Coulthard chce rezygnacji z tankowania
Co zrobić, aby wyścigi Formuły 1 były ciekawsze? Z ciekawą propozycją wyszedł David Coulthard. W opinii Szkota rezygnacja z tankowania podczas Grand Prix wpłynęłaby pozytywnie na atrakcyjność rywalizacji.
Dyskusja na temat tankowania podczas wyścigu rozpoczęła się po GP Węgier, podczas którego kilkakrotnie w boksach pojawiał się ogień. Podczas operacji tankowania bolidów Toyoty, Toro Rosso, Williamsa i Hondy paliwo wyciekało na rozgrzany bolid i zapalało się. Na szczęście obyło się bez jakichkolwiek urazów.

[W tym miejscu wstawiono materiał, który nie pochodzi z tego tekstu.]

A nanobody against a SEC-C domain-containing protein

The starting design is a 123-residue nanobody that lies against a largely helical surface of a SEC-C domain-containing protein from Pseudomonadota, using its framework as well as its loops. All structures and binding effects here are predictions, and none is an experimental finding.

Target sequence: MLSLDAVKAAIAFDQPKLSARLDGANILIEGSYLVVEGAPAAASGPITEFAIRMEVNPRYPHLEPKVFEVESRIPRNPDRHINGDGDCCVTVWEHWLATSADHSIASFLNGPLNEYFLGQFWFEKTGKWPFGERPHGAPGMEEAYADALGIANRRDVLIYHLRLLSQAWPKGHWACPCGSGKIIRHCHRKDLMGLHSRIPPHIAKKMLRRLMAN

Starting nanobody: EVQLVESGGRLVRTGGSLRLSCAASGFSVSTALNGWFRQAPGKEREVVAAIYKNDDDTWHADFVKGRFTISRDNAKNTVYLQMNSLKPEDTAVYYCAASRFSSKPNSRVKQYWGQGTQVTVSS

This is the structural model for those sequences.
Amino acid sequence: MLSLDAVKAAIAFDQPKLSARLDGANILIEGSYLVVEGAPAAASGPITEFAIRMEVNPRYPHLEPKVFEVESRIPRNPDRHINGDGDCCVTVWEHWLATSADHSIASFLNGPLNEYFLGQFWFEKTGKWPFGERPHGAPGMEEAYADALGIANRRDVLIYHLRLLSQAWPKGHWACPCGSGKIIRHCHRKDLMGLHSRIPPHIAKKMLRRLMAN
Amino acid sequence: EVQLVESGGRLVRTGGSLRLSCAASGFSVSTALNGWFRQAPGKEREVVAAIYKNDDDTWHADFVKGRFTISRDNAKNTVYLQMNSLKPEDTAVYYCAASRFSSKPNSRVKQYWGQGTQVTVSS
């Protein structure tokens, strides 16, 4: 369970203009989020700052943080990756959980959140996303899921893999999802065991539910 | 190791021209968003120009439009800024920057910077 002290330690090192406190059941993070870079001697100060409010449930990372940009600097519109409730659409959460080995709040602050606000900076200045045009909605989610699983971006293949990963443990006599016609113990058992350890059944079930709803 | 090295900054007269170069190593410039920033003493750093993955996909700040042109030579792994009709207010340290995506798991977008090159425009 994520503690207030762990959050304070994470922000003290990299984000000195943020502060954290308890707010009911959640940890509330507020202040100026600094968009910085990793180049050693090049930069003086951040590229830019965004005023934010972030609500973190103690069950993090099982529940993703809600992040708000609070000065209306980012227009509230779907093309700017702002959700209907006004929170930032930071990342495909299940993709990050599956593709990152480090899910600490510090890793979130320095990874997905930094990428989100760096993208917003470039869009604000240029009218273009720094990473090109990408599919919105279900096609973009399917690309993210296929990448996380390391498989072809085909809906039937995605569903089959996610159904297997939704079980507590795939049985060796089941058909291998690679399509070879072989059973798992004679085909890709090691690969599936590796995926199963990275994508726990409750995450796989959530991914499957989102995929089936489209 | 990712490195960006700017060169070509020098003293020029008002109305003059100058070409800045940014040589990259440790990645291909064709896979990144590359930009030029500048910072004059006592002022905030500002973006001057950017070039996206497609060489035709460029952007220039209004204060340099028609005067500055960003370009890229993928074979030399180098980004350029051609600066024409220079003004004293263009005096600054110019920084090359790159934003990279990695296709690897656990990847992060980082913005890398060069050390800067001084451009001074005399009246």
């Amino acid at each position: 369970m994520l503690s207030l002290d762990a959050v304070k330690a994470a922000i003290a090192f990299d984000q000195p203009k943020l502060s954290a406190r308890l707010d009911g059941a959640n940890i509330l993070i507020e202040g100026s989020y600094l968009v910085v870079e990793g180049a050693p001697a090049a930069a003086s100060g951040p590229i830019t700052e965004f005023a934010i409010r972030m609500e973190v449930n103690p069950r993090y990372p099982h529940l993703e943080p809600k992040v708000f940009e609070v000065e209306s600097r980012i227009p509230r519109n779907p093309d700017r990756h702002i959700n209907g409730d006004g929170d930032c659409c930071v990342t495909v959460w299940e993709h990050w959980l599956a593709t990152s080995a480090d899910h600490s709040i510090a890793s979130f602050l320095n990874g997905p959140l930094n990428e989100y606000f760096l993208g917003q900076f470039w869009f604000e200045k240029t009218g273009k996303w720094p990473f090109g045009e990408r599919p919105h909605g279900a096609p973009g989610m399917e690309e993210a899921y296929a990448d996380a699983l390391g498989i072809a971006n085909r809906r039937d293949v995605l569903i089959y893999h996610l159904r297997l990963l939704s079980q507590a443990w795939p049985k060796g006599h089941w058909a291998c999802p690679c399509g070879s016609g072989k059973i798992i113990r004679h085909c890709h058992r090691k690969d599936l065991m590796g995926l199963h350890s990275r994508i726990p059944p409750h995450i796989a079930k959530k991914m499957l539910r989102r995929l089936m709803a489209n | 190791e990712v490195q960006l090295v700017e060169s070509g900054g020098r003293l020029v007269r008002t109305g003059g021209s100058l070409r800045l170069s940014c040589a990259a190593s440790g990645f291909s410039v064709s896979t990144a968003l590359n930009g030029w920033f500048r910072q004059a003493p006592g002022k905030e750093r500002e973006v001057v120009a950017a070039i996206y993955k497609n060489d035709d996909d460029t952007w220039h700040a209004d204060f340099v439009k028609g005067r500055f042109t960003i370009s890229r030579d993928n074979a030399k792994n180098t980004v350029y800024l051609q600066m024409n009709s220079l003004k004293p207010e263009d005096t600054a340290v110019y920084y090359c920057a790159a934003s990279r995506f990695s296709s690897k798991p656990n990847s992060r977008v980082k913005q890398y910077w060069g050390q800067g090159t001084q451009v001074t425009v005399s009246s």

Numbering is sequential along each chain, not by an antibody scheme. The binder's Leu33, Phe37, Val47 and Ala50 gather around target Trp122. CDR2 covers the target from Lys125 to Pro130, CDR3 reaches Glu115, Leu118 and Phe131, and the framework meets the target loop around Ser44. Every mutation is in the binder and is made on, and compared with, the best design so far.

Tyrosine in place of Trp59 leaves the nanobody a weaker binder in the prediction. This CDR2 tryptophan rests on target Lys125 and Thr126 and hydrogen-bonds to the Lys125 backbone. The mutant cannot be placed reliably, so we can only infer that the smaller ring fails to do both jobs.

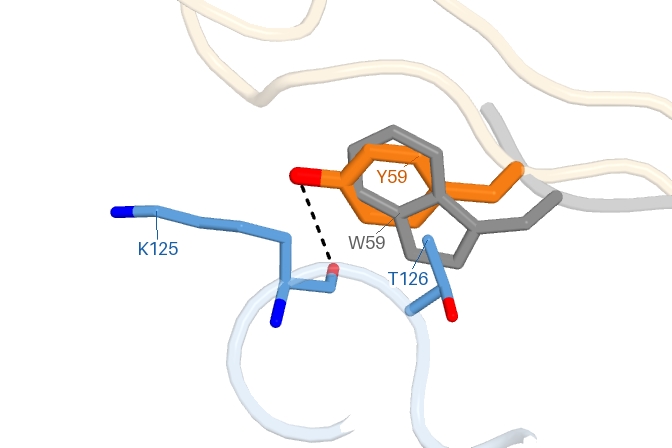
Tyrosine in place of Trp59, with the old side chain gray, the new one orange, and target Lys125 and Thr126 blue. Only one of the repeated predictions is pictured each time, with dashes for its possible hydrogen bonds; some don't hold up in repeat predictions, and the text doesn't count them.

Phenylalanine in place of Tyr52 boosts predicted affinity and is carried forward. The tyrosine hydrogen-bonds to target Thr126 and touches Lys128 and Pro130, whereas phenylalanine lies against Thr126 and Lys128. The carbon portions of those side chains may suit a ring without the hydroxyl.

Coulthard powiedział, że w jego ocenie rezygnacja z uzupełniania zapasu paliwa w trakcie wyścigu dałaby Formule 1 zastrzyk emocji, których obecnie nieco brakuje.
- Z mojego punktu widzenia tankowania podczas grand prix sprowadza wyścig do rywalizacji lekkich maszyn pomiędzy pit-stopami. Kiedyś (przed rokiem 1994) trzeba było już na starcie mieć bolid zatankowany na cały dystans wyścigu. Wtedy dużo większą rolę odgrywały umiejętności kierowcy. Trzeba było odpowiednio używać hamulców i opon - powiedział Coulthard.
- Obecnie, gdy pogoda nie płata figla, bardzo rzadko zdarza się aby wyścig wygrał ktoś kto startował z dalszej pozycji niż czwarta. Tempo wyścigu jest często takie samo jak w kwalifikacjach. To logiczne, skoro bolidy ustawione są prawie identycznie - uważa Szkot.
- Jeśli chcemy aby wyścigi były ciekawsze, w mojej ocenie jednym z najlepszych pomysłów jest rezygnacja z tankowania podczas Grand Prix - powiedział były kierowca McLarena.